Wherever pictures appear in the listing below, leave them out, and copy exactly, and only, everything from the line with "User: The first" down to the line with "Researcher: The binder".

**Records for this task:**
*** Begin section ***

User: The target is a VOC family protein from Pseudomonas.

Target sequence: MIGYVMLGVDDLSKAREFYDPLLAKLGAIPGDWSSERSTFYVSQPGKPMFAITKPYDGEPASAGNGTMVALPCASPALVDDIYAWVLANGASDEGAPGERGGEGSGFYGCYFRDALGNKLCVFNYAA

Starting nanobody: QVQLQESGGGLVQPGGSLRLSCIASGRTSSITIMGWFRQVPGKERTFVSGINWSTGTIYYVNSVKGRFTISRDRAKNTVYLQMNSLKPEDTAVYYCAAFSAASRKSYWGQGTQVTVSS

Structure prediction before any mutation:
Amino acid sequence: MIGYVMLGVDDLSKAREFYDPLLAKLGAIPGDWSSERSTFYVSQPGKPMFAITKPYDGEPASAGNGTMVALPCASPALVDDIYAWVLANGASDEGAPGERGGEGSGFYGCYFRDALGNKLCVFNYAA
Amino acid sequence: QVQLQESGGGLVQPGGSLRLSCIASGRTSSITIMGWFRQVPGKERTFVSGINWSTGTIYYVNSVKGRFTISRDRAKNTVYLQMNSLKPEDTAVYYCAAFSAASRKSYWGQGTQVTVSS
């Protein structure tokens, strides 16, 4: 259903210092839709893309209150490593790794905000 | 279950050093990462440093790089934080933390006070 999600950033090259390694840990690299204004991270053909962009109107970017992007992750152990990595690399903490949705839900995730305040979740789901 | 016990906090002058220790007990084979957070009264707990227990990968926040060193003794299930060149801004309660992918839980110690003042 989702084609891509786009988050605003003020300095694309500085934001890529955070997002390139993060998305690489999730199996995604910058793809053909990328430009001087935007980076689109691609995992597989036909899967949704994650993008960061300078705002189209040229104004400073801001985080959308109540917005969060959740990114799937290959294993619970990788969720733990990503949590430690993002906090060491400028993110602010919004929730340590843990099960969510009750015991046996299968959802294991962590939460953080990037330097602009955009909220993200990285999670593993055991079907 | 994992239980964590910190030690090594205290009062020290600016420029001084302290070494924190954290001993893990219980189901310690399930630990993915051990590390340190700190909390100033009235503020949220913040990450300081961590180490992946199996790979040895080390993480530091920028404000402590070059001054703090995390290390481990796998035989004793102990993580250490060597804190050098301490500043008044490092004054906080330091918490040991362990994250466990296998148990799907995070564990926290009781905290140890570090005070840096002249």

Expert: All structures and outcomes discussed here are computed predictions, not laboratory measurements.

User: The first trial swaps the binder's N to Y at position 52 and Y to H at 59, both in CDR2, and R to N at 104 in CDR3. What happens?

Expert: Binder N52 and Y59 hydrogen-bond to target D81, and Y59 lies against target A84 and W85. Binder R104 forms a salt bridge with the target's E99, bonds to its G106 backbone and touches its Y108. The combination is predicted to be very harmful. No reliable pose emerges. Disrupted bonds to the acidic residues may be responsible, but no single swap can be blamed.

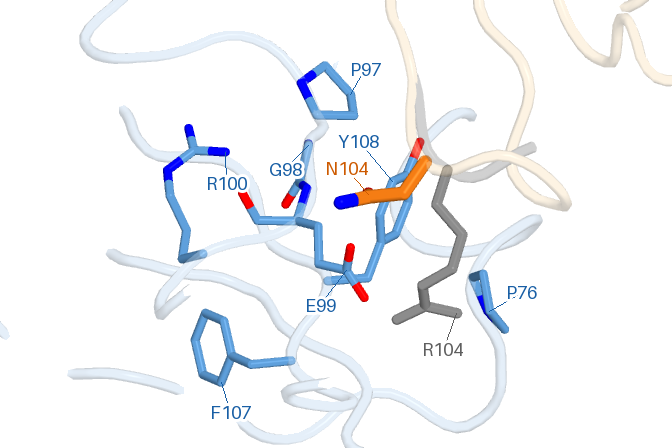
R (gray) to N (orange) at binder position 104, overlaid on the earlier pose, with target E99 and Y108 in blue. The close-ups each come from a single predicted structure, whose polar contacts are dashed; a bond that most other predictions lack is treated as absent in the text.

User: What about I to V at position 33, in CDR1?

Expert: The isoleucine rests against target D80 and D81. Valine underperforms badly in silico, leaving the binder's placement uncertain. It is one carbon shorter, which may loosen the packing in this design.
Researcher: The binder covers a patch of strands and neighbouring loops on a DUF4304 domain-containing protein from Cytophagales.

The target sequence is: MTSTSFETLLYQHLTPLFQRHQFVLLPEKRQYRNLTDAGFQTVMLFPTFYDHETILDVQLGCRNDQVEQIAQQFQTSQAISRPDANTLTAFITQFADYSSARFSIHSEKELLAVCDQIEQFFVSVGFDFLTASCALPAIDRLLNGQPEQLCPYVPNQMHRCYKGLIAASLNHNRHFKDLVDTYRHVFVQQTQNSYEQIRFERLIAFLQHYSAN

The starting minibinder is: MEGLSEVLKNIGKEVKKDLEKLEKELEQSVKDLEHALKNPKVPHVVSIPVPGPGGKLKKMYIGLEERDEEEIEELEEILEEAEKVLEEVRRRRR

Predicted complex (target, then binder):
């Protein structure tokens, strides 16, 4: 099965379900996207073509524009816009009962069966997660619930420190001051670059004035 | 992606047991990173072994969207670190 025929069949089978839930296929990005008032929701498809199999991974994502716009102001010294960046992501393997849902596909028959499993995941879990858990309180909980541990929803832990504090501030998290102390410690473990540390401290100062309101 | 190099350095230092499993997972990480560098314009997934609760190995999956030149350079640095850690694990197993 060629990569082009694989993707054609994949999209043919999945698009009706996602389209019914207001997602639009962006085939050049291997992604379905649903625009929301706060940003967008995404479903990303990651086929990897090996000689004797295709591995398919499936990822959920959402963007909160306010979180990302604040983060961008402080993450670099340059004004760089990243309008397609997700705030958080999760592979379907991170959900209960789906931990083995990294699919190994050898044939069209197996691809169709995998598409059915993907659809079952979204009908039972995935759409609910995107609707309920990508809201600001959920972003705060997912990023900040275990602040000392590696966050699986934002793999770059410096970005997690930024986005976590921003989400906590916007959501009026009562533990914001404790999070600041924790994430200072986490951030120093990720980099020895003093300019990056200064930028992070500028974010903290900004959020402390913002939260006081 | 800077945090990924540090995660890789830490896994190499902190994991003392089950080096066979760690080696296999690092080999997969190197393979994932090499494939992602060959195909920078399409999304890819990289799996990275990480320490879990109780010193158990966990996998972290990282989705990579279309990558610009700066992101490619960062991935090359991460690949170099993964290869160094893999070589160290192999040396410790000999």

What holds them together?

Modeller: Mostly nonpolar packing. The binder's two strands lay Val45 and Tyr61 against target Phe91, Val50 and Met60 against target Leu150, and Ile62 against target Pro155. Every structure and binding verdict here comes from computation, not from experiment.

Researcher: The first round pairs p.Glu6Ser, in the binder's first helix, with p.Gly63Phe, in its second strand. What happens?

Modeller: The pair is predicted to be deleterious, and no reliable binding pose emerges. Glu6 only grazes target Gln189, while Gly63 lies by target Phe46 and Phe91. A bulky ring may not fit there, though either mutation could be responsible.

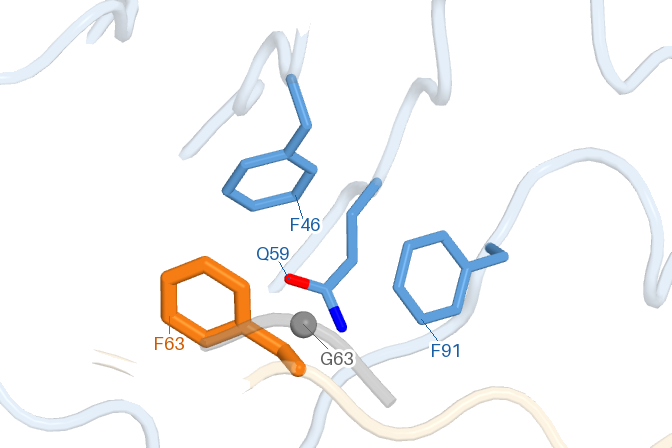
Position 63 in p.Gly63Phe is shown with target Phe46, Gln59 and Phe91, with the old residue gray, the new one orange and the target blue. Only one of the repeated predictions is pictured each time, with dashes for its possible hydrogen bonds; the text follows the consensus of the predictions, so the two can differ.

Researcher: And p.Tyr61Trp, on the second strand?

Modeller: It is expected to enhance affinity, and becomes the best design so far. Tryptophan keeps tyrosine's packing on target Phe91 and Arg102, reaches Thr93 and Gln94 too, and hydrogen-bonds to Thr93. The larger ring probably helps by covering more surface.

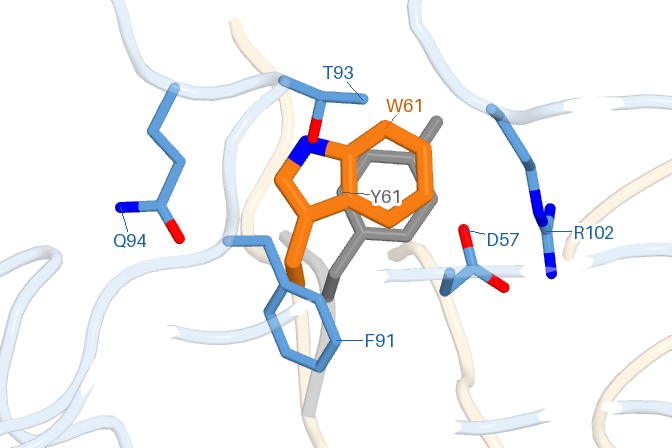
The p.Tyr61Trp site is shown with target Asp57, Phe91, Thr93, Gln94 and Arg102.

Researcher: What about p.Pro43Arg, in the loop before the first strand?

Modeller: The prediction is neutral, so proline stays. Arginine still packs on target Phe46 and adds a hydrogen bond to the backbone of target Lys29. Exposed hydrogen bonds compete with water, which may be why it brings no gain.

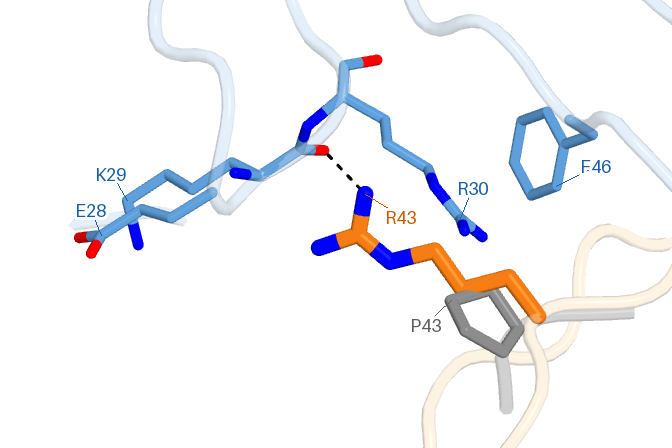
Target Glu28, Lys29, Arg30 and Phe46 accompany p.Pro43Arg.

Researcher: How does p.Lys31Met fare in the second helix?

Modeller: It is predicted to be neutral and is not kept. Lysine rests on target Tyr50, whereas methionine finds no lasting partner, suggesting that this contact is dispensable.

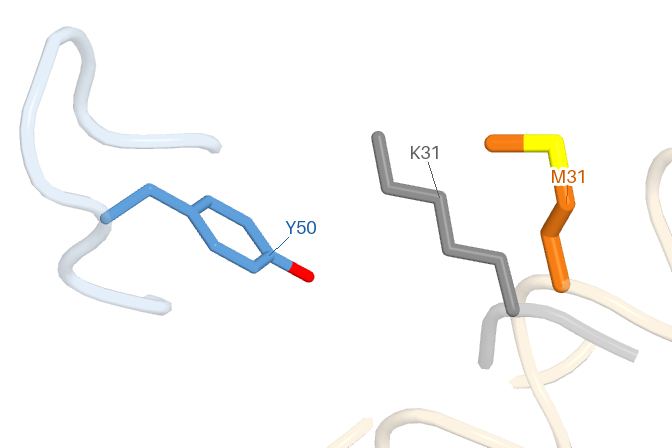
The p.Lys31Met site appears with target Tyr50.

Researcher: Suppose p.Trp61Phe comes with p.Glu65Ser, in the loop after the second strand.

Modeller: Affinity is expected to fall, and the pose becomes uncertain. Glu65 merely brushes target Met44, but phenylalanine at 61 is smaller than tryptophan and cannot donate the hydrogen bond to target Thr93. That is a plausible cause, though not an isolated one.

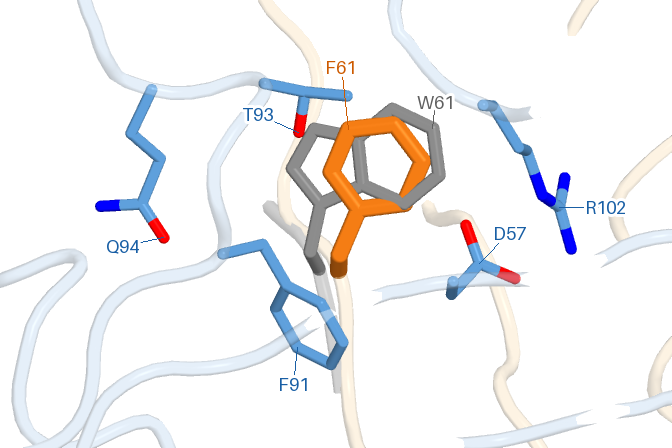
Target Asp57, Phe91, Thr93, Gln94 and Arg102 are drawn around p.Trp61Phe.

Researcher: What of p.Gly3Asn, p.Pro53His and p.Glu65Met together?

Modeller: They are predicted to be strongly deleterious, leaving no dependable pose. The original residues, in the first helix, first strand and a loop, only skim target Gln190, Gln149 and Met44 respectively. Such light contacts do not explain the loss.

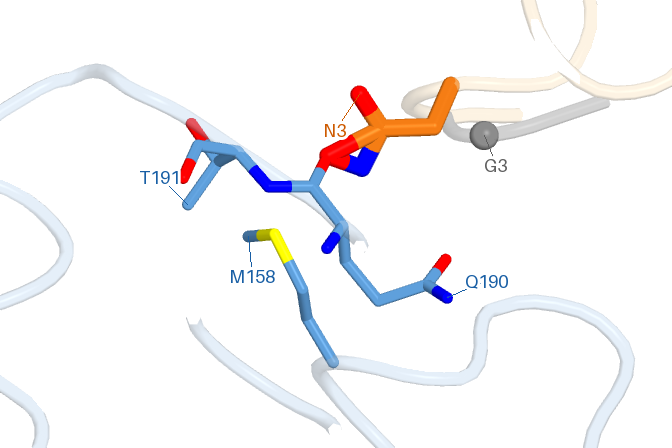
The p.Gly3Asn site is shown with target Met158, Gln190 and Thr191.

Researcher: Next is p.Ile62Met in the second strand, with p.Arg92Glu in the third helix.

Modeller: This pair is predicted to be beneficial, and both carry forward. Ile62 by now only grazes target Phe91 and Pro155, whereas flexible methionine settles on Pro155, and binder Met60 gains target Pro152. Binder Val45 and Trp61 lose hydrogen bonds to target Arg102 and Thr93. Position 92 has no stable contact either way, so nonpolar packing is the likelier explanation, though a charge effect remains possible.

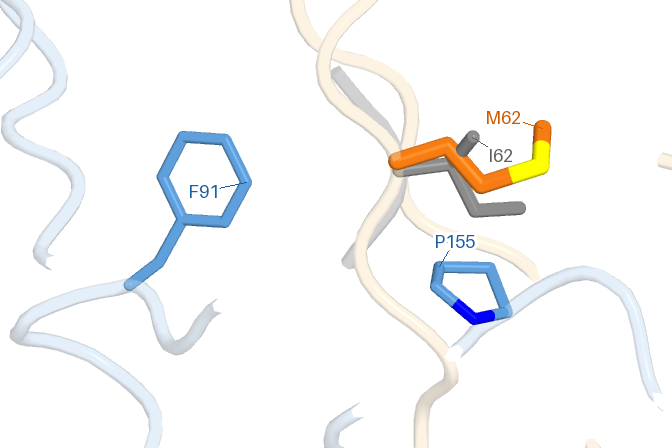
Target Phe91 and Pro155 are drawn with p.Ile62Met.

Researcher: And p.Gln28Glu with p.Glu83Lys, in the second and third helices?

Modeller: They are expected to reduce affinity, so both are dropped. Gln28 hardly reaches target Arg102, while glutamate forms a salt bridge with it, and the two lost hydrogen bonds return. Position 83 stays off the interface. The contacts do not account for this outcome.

*** End section ***

**Response area:**
User: The first trial swaps the binder's N to Y at position 52 and Y to H at 59, both in CDR2, and R to N at 104 in CDR3. What happens?

Expert: Binder N52 and Y59 hydrogen-bond to target D81, and Y59 lies against target A84 and W85. Binder R104 forms a salt bridge with the target's E99, bonds to its G106 backbone and touches its Y108. The combination is predicted to be very harmful. No reliable pose emerges. Disrupted bonds to the acidic residues may be responsible, but no single swap can be blamed.

R (gray) to N (orange) at binder position 104, overlaid on the earlier pose, with target E99 and Y108 in blue. The close-ups each come from a single predicted structure, whose polar contacts are dashed; a bond that most other predictions lack is treated as absent in the text.

User: What about I to V at position 33, in CDR1?

Expert: The isoleucine rests against target D80 and D81. Valine underperforms badly in silico, leaving the binder's placement uncertain. It is one carbon shorter, which may loosen the packing in this design.
Researcher: The binder covers a patch of strands and neighbouring loops on a DUF4304 domain-containing protein from Cytophagales.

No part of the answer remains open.